Moreover, First Republic catered to a wealthy customer base, which meant many of its accounts exceeded the federal deposit insurance limit of $250,000 per account. Almost half of the bank’s $104 billion in deposits was uninsured.
So when the rapid-fire failures last month of SVB and Signature Bank of New York raised concerns about the industry’s soundness, rattled depositors fled First Republic. Bank executives said earlier this week they had lost more than $100 billion in deposits in recent weeks.
It’s a steep fall for First Republic, which was well-regarded in the banking industry and enjoyed rapid growth in recent years. Over the past four years, its total assets more than doubled to $212 billion, and its workforce grew to more than 7,200 employees from around 4,500.
But the combination of low-yielding assets and a large uninsured deposit base made the bank vulnerable, analysts said.
Some other regional banks might also stumble under the pressure of higher interest rates. But unlike in the 2008 financial crisis, there is little danger of First Republic’s ills infecting the nation’s largest banks.

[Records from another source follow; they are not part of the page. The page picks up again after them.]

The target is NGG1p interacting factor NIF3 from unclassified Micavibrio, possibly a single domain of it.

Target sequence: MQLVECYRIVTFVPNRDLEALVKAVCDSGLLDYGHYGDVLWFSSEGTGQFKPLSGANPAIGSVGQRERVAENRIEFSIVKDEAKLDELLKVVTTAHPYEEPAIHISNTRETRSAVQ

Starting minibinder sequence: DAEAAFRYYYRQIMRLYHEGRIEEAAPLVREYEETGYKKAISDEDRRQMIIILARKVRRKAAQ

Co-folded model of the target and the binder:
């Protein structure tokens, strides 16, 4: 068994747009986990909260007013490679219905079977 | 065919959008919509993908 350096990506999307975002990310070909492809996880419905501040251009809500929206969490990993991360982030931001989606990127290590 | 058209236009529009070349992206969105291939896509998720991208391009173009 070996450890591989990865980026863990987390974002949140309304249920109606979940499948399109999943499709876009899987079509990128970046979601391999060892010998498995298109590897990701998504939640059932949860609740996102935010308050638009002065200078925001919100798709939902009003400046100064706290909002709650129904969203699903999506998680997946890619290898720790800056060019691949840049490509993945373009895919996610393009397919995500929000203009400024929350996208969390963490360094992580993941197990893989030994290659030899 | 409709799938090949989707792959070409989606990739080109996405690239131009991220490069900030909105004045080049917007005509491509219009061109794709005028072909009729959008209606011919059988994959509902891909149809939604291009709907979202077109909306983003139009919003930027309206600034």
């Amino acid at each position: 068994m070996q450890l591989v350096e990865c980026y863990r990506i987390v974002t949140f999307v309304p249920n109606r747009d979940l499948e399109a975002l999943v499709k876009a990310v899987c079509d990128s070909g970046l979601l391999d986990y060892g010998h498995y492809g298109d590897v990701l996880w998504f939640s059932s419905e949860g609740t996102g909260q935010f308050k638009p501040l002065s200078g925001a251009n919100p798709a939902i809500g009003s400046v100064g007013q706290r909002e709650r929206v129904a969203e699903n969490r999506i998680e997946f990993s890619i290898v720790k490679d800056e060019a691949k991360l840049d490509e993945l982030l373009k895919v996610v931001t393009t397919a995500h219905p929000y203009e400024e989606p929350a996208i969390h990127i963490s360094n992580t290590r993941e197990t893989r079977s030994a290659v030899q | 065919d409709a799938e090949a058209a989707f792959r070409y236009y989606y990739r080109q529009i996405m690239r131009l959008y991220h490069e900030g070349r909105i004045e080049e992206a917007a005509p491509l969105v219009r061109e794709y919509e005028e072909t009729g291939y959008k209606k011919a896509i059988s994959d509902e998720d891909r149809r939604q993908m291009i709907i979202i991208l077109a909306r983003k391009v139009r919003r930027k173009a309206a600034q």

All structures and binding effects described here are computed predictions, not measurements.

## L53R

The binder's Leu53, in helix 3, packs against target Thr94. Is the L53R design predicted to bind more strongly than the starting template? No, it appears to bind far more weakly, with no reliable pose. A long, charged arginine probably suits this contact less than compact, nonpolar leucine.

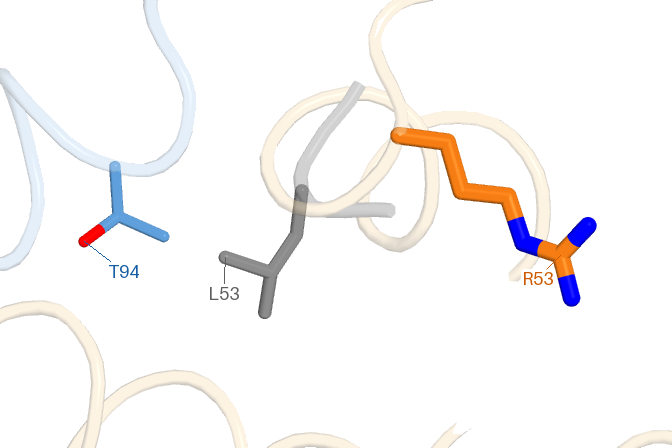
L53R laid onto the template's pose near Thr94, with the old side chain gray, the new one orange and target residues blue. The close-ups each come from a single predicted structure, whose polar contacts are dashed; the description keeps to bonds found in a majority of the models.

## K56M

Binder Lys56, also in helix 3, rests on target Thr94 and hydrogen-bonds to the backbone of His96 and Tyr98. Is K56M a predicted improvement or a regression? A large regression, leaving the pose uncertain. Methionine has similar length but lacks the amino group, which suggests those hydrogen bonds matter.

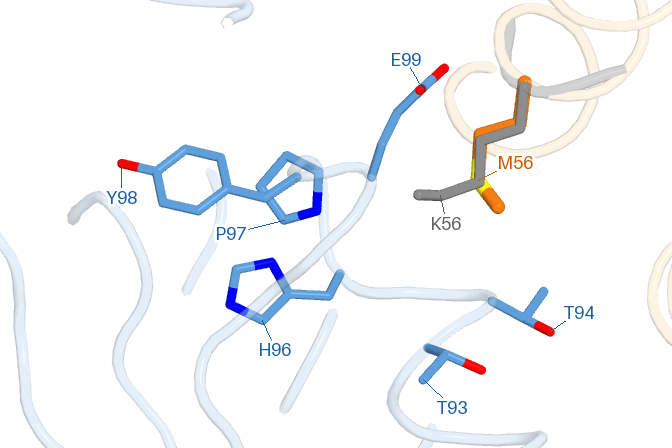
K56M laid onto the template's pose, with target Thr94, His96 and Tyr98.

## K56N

Tighter regulations, including a requirement to hold much more capital in reserve to absorb any losses, makes them safer today than 15 years ago, analysts said.
“This is the last major wobble from a run on all the banks that looked like SVB,” said Steven Kelly, a senior researcher at the Yale Program on Financial Stability. “This is not a run up the food chain of banks that are even bigger.”
Rachel Seigel contributed reporting.